Senate Debates Caracol Road Loan Motion
The Government has secured an additional twenty million US dollars loan from the Kuwait Fund for partial financing of Phase Two of the upgrading of the Caracol Road. In Phase Two, twenty-six miles of the Caracol Road will be upgraded from a dirt and gravel road to an asphalt road consisting of two lanes accompanied by lighting, improved drainage and the reconstruction of reinforced-concrete bridges. The multimillion dollars loan project has attracted both support and condemnation. In the house last Friday, the leader of the opposition, John Briceño, said the money could be used to build a hospital in San Pedro and improve sugar roads in the north. Those who support the loan say that the project will not only benefit the tourism industry but thousands of Belizean lives. Today those against this particular loan motion, say that the government should use the monies in areas where it is more needed. Here is how the debate raged in the senate in Belmopan today.
Mark Lizarraga, Senator for Private Sector
“The overriding concern for this is the justification for these projects. We know that the government continues to invest heavily in infrastructure and other projects and we question how it is that they have arrived at that priority need. Why do we need to spend a hundred and eighty million dollars on a road leading to Caracol? And we are not spending on roads in the north, for the farmers in the north or roads in Shipyard or roads to all the other farming communities or fixing the streets for all the other people in the country that live in dust. Why is Caracol road a priority this time?”
Aldo Salazar, UDP Senator
“I think we cannot focus on Caracol the temple itself. That is not the only purpose for this road. There are communities there. There is access to the Chiquibul. There is use for the Belize Defence Force. There are several things that have to be considered. It is not just that you have resorts back there and that is not necessarily the focus of this road.”
Mark Lizarraga
“The question remains is this the best place to invest a hundred and eighty million dollars from our money at this time? Cannot the Caracol road be maintained by one grader, grading that road, keeping it graded? It is not high trafficked road? When that road is graded, it is not a high trafficked road. When that road is graded and maintained it is a very good road. We are just saying that it is so expensive. It is about three million dollars a mile. Is that the best place to spend our monies at this time.”
Elena Smith, Senator for the Unions
“We are concern with our debt and the amount that is being owed, that is being barrowed. Because at the end of the day it is going to be the workers who will have to pay back these things and these things come in several forms. In terms of infrastructure because you always hear persons commenting after our comments, ‘oh you are against infrastructure, development’. That is not the case. Infrastructure is important but we need to prioritize.”

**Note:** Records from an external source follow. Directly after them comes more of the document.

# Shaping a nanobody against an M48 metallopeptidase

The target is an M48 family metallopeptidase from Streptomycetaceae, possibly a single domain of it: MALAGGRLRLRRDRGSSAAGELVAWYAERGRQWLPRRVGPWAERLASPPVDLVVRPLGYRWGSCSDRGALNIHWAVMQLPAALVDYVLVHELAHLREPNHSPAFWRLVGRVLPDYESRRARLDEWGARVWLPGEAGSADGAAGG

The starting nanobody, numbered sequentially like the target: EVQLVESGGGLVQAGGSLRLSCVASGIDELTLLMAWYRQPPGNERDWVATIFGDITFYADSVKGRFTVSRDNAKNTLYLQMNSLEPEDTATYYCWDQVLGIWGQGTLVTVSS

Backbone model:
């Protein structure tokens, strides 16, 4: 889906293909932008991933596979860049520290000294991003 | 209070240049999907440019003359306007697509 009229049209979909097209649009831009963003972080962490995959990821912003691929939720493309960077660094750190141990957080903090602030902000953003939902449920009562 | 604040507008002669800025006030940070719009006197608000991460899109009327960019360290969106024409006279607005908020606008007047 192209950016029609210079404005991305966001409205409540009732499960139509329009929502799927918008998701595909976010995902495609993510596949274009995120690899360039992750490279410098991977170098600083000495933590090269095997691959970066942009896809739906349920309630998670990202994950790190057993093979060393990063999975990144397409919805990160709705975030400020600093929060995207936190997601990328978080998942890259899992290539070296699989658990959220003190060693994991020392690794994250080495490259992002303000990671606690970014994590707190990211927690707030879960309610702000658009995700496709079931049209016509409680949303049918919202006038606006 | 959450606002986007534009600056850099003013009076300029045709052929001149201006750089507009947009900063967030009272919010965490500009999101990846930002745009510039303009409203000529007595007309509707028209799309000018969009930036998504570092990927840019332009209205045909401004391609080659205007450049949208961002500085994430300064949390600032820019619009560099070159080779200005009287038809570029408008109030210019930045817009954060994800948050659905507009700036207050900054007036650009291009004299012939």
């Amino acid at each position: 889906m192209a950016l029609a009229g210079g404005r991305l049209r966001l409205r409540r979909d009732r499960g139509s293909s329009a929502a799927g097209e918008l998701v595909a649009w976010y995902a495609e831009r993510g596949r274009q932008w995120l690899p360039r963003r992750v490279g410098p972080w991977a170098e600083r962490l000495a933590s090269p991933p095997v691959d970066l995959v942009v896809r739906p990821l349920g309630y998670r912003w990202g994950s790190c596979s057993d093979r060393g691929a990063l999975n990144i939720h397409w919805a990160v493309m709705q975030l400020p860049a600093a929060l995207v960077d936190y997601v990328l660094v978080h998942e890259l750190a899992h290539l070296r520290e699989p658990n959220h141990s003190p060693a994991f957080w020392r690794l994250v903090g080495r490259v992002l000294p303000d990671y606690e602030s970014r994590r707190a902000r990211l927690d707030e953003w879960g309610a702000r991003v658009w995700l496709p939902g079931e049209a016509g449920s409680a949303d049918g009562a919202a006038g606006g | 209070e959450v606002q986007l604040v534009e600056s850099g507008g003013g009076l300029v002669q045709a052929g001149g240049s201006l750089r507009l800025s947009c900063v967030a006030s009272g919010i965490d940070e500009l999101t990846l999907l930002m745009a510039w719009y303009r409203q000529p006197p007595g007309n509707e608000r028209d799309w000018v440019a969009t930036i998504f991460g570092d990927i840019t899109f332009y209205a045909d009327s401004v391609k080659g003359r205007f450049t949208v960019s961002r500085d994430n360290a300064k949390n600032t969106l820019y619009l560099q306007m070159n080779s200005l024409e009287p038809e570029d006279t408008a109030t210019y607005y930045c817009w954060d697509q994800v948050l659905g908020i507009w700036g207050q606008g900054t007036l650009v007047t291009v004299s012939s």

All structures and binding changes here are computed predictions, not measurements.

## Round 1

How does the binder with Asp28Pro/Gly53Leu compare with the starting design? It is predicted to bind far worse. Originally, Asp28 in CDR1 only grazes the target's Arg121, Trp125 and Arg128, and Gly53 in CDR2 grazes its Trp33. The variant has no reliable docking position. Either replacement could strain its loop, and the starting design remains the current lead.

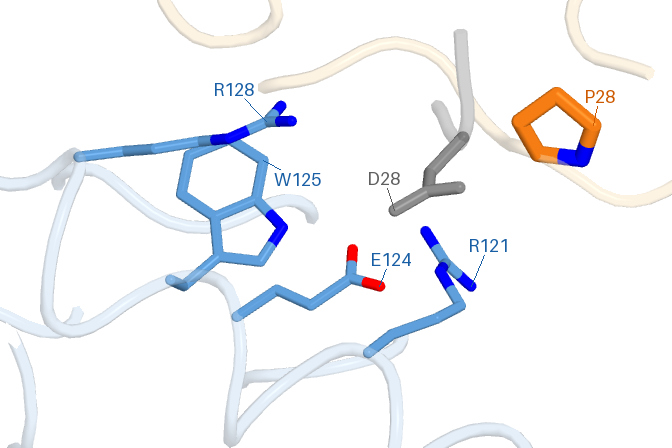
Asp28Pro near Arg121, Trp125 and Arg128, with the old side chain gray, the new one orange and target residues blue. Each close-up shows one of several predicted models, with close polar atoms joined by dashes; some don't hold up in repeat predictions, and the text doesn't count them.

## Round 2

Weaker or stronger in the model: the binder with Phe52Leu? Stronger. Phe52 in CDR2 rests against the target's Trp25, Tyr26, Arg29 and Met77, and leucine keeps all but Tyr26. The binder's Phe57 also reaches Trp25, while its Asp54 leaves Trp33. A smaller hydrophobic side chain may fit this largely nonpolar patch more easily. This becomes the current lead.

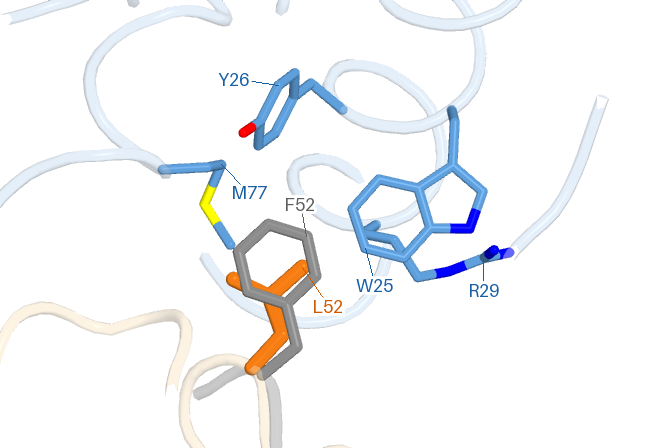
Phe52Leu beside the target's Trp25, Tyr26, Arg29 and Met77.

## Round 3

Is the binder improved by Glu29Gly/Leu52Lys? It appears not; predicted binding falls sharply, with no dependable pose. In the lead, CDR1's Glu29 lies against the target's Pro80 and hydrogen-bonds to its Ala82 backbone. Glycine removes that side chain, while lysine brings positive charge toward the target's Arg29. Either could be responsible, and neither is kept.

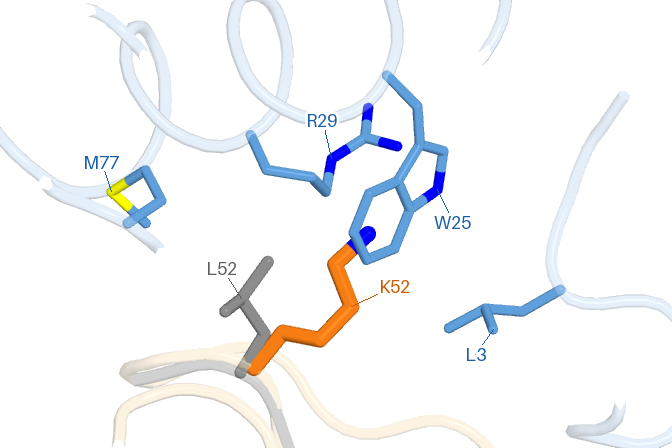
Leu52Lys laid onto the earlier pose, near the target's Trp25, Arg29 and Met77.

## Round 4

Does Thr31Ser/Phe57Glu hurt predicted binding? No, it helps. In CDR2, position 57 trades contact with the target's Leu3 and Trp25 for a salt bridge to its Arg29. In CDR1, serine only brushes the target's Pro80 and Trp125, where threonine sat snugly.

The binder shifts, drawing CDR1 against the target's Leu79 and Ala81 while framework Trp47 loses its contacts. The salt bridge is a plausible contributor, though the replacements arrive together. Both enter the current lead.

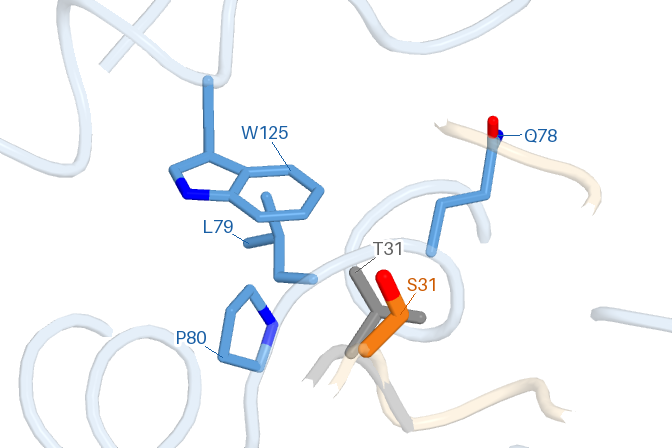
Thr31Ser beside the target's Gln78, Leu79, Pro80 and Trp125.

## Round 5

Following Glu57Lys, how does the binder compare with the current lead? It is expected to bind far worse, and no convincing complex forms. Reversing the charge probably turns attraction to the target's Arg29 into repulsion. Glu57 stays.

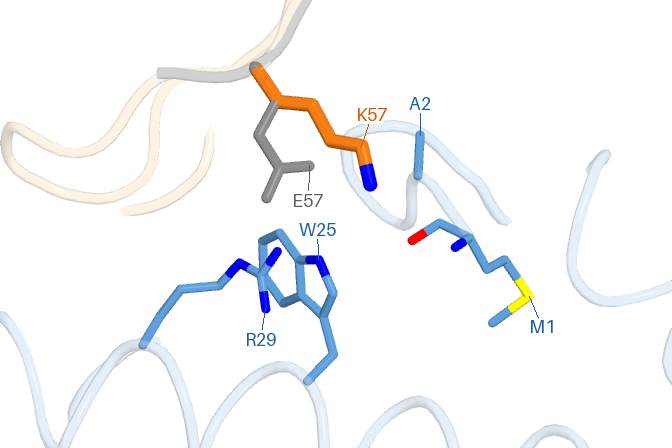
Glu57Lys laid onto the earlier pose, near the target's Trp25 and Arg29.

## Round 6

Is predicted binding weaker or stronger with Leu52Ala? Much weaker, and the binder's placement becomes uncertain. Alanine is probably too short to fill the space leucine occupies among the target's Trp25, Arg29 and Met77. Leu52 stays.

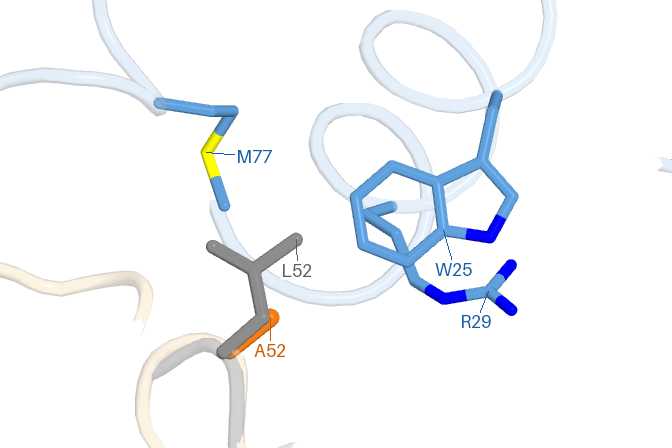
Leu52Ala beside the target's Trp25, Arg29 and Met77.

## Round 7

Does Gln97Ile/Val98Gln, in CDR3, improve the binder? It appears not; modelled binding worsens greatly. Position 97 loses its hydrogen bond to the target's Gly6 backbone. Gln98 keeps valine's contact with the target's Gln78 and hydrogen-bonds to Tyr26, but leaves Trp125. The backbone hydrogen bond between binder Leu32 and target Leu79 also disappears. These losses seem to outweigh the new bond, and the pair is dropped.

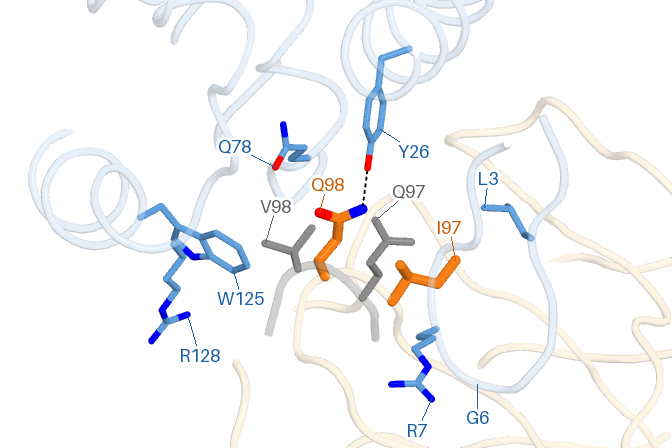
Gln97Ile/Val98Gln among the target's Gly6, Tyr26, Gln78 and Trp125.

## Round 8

Valerie Woods, PUP Senator
“What we are not getting are the feasibility studies. That certainly would have helped and we have always been asking for the details on these projects. I am assuming that the feasibility study was completed because while there was a signing for a feasibility study that would have taken ten months I year and four months later, we don’t know if that feasibility study was completed.”
Dr. Carla Barnett, UDP Senator
“It is a project that is being finances wholly through an arrangement with the Caribbean Development Bank. So all of the various steps that are necessary in the process of determining whether it is a project that is feasibility to a project that is going to be taken to the board for approval. All of these things follow the CDB design and approval process. The designs are inherent. They are engineering designs that are really speaking to the need to ensure that they road is climate resilient.”